Farmasetika.com – Banyak infeksi karena bakteri menjadi mudah diobati dengan penemuan dan ketersediaan antibiotik secara luas. Tetapi meskipun pengobatan dengan antibiotik kadang-kadang diperlukan, overprescribing atau peresepan berlebihan obat pembunuh bakteri/antibiotik dapat berbahaya.
Hasil penelitian lebih dari 500.000 resep dan 514 klinik rawat jalan menemukan bahwa hampir setengah dari semua antibiotik yang diresepkan diberikan tanpa diagnosis infeksi, dengan 1 dari 5 resep yang ditulis tanpa kunjungan langsung. Studi ini dipresentasikan pada ID Week 2018 di San Francisco, California.
Penelitian sebelumnya menunjukkan overprescribing dalam kaitannya dengan gejala tertentu, seperti batuk atau sakit tenggorokan, tanpa diagnosis.
Para peneliti studi mencatat bahwa antibiotik tidak boleh diresepkan dalam kasus ini, karena gejala-gejala ini sering disebabkan oleh virus.
Antibiotik tidak memiliki efek pada infeksi virus, karena mereka hanya membunuh bakteri, menurut beberapa penelitian.
“Kami melihat semua resep antibiotik rawat jalan, dan hasilnya menunjukkan penyalahgunaan obat ini adalah masalah besar, tidak peduli gejalanya,” kata penulis utama Jeffrey A. Linder, MD, MPH.
“Kami menemukan bahwa hampir separuh waktu, dokter memiliki alasan yang buruk untuk meresepkan antibiotik, atau tidak memberikan alasan sama sekali,” katanya. “Ketika Anda mempertimbangkan sekitar 80% antibiotik yang diresepkan pada pasien rawat jalan, itu sebuah perhatian.” Lanjutnya.
Studi ini menganalisis 509.534 resep antibiotik rawat jalan yang diberikan kepada 279.196 pasien antara November 2015 dan Oktober 2017.
Para peneliti mengumpulkan data ini dari 2413 dokter, termasuk dokter, dokter yang hadir, praktisi perawat, dan asisten dokter di bidang khusus, di 514 klinik perawatan kesehatan, menurut penelitian.

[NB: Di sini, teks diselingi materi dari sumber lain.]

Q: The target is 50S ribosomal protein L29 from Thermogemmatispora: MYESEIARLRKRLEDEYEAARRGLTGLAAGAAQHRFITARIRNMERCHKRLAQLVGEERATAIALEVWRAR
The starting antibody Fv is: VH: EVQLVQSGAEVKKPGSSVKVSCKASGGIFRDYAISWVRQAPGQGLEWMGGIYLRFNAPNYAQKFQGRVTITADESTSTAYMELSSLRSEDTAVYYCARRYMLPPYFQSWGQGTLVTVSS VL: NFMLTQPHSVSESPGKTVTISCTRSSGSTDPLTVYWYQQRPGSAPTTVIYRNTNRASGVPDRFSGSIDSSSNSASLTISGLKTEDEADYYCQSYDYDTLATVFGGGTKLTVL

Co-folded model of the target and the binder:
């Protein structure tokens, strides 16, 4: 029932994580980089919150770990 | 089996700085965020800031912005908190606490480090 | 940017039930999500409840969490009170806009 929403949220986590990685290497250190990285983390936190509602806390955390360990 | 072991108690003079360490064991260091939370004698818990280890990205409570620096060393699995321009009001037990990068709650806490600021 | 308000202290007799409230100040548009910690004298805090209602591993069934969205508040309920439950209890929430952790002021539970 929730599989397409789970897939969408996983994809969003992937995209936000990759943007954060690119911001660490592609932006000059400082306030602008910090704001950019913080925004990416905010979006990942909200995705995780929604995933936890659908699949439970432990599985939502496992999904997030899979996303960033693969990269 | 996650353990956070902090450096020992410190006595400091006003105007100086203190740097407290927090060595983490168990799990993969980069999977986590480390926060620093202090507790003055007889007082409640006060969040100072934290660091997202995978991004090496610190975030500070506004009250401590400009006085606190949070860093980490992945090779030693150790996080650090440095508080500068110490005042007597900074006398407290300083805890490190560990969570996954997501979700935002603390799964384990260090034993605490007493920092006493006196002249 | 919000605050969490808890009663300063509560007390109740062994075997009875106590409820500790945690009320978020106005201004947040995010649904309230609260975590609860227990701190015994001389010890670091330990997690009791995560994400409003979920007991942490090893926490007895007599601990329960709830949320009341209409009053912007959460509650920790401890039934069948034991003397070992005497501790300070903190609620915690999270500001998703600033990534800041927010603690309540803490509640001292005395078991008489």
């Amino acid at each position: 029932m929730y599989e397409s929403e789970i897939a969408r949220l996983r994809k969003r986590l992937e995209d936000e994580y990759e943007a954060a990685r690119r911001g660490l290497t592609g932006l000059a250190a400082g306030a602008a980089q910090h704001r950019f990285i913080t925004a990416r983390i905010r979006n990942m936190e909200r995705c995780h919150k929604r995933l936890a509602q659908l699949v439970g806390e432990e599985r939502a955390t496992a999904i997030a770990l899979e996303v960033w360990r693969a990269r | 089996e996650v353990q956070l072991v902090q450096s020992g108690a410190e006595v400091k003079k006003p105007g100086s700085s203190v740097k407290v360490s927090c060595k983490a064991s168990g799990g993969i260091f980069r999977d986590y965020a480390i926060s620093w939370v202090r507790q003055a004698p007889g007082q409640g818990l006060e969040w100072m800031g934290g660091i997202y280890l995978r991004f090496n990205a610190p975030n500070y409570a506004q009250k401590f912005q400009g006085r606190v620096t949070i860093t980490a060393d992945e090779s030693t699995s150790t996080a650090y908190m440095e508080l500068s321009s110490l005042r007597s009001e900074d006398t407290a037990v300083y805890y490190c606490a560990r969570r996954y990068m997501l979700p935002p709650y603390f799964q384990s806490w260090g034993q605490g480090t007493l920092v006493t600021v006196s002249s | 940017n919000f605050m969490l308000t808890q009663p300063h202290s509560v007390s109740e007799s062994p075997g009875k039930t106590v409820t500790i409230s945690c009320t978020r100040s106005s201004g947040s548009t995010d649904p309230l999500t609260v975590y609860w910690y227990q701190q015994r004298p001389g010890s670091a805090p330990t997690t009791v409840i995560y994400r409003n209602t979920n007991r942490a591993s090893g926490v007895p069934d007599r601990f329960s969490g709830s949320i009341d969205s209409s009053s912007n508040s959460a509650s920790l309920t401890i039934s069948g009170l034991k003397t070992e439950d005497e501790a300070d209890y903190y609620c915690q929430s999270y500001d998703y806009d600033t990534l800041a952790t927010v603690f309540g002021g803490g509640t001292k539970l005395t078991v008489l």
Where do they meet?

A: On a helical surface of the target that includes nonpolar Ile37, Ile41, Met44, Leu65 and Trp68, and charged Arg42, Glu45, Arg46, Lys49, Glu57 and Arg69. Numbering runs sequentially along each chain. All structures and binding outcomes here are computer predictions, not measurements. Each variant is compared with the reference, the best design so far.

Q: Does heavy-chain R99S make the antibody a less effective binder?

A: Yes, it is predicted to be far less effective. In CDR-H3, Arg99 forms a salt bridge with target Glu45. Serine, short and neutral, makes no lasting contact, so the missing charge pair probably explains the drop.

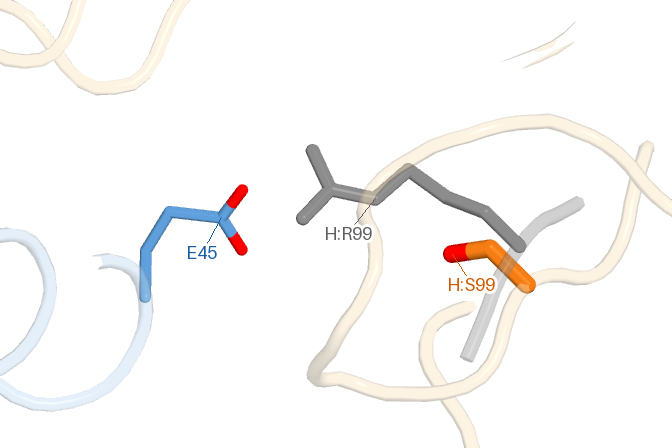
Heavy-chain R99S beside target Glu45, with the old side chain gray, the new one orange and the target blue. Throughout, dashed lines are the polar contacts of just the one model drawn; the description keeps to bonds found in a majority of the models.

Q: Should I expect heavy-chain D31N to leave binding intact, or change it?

Peneliti dapat menentukan bahwa 46% antibiotik diberikan tanpa mendiagnosis infeksi, sementara 29% diberikan dengan diagnosis masalah yang tidak terkait, seperti tekanan darah tinggi atau kunjungan tahunan.
Peneliti juga menetapkan bahwa 17% dari resep ditulis tanpa diagnosis, menurut penelitian.
Meskipun beberapa hasil dapat dikaitkan dengan pengkodean diagnosis yang buruk, peneliti menyarankan bahwa sebagian besar dari mereka adalah hasil dari peresepan yang tidak tepat atau tidak jelas.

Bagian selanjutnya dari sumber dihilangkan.